■ Task prompt
Which of the lines below holds the string "outcomes"? Copy every line that does.

(Records from a data collection)

···

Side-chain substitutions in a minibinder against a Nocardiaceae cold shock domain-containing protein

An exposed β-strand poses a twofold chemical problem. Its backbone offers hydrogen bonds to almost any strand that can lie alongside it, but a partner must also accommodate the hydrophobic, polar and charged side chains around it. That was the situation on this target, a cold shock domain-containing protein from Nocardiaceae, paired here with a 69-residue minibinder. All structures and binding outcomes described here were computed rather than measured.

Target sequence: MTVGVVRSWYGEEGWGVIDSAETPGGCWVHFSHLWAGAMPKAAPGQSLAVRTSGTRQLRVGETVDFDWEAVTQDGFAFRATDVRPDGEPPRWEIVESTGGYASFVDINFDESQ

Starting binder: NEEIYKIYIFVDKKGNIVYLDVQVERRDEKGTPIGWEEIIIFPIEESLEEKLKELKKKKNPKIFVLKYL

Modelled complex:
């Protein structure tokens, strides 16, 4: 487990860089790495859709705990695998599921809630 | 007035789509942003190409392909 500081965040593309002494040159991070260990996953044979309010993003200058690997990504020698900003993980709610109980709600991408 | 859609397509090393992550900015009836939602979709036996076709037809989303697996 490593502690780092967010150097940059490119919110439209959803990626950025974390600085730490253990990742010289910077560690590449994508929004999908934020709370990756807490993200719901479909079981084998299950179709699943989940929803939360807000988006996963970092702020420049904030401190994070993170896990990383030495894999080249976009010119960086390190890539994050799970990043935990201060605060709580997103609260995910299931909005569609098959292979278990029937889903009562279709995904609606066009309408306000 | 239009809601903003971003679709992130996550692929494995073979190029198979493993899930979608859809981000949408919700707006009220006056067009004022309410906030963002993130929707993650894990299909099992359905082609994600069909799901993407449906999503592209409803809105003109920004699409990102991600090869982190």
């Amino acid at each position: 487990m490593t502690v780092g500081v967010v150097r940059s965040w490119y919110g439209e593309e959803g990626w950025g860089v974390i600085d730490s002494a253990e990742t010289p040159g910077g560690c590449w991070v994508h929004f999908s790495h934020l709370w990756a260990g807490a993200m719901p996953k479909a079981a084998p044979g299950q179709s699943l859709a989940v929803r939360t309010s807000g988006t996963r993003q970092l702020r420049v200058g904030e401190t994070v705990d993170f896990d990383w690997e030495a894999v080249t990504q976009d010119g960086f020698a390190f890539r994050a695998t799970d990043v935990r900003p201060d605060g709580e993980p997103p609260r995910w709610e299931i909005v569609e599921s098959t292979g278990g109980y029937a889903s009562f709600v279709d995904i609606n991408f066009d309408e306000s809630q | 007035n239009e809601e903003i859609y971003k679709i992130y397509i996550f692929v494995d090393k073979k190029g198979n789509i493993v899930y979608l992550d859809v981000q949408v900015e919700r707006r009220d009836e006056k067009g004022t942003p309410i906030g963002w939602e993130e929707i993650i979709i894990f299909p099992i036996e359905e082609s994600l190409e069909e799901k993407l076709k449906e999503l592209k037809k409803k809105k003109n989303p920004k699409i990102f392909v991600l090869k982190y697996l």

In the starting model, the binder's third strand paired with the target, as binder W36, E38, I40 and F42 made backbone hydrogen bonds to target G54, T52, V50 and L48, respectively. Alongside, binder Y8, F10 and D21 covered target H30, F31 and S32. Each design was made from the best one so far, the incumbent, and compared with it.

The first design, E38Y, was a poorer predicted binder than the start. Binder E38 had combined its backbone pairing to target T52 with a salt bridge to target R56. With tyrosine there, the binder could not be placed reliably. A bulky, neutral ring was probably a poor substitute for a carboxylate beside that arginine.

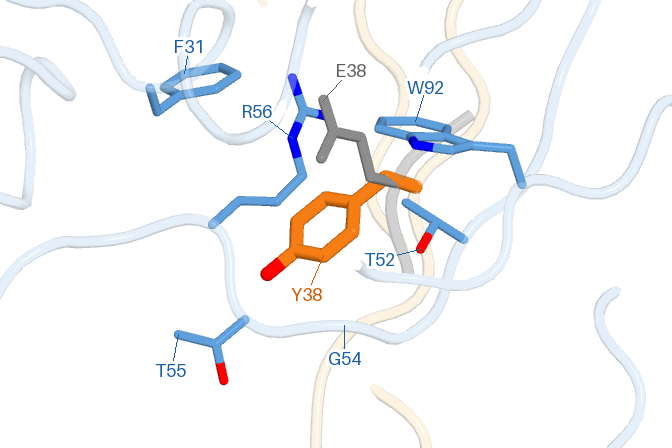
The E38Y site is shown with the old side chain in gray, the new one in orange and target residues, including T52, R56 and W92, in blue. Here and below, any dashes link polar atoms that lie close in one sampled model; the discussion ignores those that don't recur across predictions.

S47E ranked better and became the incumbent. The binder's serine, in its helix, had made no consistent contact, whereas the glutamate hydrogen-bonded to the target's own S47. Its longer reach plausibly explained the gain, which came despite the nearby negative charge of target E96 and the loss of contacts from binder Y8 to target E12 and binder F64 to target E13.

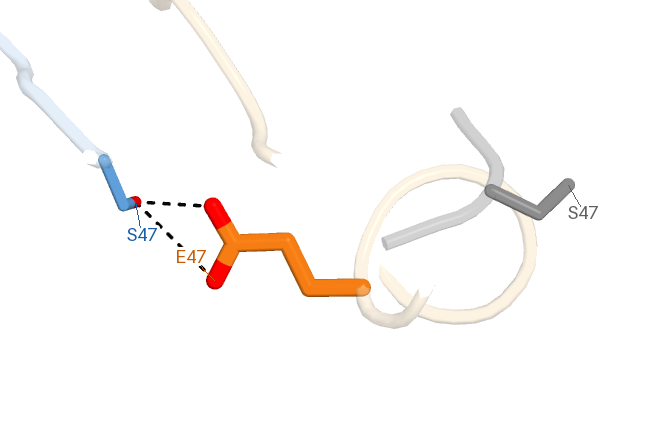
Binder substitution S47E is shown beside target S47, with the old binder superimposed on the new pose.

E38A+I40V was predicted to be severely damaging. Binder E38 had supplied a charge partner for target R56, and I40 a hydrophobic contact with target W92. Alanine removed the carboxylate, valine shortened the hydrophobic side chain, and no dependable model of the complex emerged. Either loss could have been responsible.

···

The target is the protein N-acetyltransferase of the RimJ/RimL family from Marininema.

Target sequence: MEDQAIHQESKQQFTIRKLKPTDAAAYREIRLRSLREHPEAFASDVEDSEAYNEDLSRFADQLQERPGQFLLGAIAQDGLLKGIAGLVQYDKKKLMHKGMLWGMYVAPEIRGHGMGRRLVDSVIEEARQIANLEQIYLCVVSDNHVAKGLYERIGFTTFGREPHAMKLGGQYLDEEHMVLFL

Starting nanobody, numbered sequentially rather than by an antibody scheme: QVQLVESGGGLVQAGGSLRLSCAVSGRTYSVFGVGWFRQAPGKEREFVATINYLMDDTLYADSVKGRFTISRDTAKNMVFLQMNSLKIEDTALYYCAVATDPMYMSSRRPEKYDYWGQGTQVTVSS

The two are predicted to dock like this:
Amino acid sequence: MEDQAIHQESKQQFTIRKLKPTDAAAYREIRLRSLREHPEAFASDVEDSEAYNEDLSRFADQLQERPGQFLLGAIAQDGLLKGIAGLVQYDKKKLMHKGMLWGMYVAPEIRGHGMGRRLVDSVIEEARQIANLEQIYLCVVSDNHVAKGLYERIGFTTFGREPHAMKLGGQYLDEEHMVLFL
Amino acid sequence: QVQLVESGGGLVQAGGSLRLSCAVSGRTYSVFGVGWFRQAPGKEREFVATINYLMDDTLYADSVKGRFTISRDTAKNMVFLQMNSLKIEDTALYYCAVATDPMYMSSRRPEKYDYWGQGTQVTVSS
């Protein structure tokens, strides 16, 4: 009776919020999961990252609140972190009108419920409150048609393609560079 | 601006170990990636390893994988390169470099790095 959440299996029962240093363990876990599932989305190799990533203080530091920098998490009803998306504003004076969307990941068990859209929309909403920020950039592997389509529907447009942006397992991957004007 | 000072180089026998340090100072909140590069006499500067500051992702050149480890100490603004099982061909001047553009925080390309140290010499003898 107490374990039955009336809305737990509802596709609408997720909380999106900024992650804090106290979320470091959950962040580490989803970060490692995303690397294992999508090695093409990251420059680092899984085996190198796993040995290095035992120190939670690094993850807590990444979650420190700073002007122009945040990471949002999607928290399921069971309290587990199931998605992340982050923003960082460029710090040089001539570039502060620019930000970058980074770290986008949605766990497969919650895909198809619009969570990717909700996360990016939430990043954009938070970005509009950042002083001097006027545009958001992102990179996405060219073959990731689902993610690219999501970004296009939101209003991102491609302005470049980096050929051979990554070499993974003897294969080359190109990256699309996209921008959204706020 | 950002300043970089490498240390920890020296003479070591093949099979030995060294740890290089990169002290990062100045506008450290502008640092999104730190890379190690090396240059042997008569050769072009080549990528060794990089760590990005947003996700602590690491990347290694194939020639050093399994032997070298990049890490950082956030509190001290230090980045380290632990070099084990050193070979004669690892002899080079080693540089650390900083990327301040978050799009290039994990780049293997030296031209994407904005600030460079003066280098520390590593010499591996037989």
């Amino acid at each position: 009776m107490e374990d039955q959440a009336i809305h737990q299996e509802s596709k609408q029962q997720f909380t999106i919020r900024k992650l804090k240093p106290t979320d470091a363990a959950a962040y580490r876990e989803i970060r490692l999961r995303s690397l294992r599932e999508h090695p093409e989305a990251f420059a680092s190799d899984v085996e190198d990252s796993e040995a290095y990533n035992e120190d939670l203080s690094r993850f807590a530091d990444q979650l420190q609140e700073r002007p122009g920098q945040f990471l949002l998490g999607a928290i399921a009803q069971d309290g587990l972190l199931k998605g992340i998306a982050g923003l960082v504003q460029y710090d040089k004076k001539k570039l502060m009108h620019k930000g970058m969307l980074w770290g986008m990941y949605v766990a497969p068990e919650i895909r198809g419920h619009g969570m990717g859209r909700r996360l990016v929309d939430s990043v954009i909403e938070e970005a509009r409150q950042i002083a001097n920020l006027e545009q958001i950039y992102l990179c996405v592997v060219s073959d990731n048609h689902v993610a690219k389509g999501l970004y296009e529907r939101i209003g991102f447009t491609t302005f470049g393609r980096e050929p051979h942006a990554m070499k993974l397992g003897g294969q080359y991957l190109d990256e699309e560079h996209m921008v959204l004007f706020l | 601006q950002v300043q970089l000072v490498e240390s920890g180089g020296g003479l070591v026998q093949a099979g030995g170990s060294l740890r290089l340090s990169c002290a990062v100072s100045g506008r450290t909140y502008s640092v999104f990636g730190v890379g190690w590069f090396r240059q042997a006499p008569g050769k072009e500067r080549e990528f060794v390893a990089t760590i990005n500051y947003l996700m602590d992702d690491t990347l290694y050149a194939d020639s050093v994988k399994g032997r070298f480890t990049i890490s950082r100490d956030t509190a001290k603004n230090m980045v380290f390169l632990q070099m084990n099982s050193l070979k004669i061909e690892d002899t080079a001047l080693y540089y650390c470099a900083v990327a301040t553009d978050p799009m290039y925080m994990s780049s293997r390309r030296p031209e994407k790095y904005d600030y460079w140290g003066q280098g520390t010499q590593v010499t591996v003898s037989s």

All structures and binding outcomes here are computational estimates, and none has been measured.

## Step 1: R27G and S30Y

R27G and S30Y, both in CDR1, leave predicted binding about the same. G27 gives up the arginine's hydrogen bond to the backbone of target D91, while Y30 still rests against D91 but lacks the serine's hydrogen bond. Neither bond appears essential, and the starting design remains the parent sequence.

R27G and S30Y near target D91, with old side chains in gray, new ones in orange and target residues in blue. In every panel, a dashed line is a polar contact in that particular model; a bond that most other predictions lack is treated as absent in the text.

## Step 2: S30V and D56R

···

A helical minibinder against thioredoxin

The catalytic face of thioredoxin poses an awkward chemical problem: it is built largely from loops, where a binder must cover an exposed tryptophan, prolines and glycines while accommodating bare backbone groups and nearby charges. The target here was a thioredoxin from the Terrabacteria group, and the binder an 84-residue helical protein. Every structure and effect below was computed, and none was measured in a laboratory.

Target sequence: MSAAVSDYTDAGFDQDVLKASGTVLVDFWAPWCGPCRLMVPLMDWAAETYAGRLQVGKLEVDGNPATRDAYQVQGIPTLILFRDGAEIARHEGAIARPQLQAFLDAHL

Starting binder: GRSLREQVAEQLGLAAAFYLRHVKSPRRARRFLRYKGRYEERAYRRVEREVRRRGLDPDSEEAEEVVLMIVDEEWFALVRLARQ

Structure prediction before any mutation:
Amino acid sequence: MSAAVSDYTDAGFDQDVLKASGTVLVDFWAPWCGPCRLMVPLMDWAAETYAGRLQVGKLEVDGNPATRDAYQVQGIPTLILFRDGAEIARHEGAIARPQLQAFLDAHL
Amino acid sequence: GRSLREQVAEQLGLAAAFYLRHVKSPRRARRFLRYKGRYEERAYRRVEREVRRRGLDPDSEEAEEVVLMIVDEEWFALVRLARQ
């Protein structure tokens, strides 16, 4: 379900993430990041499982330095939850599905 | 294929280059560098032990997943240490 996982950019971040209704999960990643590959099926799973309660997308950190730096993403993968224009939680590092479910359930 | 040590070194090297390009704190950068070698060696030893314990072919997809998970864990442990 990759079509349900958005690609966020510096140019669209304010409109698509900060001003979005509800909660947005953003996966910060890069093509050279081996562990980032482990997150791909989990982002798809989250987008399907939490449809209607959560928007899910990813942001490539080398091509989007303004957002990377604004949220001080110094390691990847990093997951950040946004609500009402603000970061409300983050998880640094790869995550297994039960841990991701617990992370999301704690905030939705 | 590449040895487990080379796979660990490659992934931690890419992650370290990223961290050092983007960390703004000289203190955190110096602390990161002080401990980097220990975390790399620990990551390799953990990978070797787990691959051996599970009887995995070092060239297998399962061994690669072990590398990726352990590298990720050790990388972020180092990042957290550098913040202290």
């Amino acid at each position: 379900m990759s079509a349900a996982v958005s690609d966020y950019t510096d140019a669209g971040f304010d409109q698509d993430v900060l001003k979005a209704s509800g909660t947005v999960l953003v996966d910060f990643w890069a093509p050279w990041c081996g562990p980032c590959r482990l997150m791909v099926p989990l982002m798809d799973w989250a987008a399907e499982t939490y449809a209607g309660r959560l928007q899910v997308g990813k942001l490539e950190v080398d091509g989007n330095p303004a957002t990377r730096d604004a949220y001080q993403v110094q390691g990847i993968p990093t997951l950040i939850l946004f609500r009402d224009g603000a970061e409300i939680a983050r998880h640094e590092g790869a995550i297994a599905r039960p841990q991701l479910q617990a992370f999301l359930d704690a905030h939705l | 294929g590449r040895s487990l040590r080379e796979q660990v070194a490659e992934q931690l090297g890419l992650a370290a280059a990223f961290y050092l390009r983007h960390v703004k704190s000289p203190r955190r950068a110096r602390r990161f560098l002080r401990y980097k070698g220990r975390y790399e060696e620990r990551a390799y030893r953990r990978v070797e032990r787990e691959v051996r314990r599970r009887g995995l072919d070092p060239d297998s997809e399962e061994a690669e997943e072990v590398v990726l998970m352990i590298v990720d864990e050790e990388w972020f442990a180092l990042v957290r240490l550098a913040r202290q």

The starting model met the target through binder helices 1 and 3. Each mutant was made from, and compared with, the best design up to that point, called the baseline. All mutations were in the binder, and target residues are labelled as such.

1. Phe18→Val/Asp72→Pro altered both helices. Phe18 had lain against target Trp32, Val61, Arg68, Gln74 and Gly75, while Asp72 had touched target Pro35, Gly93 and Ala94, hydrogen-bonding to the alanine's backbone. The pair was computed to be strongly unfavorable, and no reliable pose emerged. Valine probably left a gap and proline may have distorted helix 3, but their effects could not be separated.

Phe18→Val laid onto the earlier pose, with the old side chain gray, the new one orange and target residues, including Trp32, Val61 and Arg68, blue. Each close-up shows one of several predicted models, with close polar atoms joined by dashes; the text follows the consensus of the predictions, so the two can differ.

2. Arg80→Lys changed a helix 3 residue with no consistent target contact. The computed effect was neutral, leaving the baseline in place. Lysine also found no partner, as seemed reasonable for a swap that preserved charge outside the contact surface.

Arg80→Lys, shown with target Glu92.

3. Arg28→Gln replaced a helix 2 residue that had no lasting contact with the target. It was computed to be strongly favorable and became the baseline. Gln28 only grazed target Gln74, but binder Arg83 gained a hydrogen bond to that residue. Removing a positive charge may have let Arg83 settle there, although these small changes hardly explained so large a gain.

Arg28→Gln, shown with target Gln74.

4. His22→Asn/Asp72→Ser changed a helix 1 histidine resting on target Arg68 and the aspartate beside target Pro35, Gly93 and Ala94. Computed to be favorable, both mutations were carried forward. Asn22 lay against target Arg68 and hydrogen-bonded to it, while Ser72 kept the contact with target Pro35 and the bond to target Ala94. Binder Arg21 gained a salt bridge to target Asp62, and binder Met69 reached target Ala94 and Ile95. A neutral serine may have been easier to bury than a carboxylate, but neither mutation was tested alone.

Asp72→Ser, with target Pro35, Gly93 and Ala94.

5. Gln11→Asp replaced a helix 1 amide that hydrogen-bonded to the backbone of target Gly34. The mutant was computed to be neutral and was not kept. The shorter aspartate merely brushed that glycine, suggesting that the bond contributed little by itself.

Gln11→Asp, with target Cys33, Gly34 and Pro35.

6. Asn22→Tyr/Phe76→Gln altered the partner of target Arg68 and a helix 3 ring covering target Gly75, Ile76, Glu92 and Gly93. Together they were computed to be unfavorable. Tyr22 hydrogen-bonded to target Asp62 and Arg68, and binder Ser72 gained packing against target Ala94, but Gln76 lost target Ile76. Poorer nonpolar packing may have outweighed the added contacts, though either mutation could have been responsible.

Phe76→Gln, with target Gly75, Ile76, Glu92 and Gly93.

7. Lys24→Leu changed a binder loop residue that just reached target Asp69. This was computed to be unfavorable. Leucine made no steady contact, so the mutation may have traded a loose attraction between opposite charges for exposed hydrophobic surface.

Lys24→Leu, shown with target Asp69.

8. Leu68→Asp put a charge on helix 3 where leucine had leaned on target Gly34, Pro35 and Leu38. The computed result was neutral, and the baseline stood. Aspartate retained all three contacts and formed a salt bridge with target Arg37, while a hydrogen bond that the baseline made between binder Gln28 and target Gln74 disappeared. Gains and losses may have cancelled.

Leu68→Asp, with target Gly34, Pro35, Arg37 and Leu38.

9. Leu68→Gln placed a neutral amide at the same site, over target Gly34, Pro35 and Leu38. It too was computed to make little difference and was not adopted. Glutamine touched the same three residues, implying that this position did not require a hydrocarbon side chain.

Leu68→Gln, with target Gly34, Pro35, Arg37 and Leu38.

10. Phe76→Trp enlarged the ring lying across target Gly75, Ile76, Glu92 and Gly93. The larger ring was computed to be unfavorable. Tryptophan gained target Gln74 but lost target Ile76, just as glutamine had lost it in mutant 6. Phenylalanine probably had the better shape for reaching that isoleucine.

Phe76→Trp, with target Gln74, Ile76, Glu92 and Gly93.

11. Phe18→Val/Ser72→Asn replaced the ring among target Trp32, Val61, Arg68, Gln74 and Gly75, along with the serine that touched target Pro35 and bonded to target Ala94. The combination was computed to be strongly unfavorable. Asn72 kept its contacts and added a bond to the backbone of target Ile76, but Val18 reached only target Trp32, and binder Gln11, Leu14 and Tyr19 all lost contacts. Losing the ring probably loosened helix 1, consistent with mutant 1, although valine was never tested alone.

···

■ Task output
An exposed β-strand poses a twofold chemical problem. Its backbone offers hydrogen bonds to almost any strand that can lie alongside it, but a partner must also accommodate the hydrophobic, polar and charged side chains around it. That was the situation on this target, a cold shock domain-containing protein from Nocardiaceae, paired here with a 69-residue minibinder. All structures and binding outcomes described here were computed rather than measured.
All structures and binding outcomes here are computational estimates, and none has been measured.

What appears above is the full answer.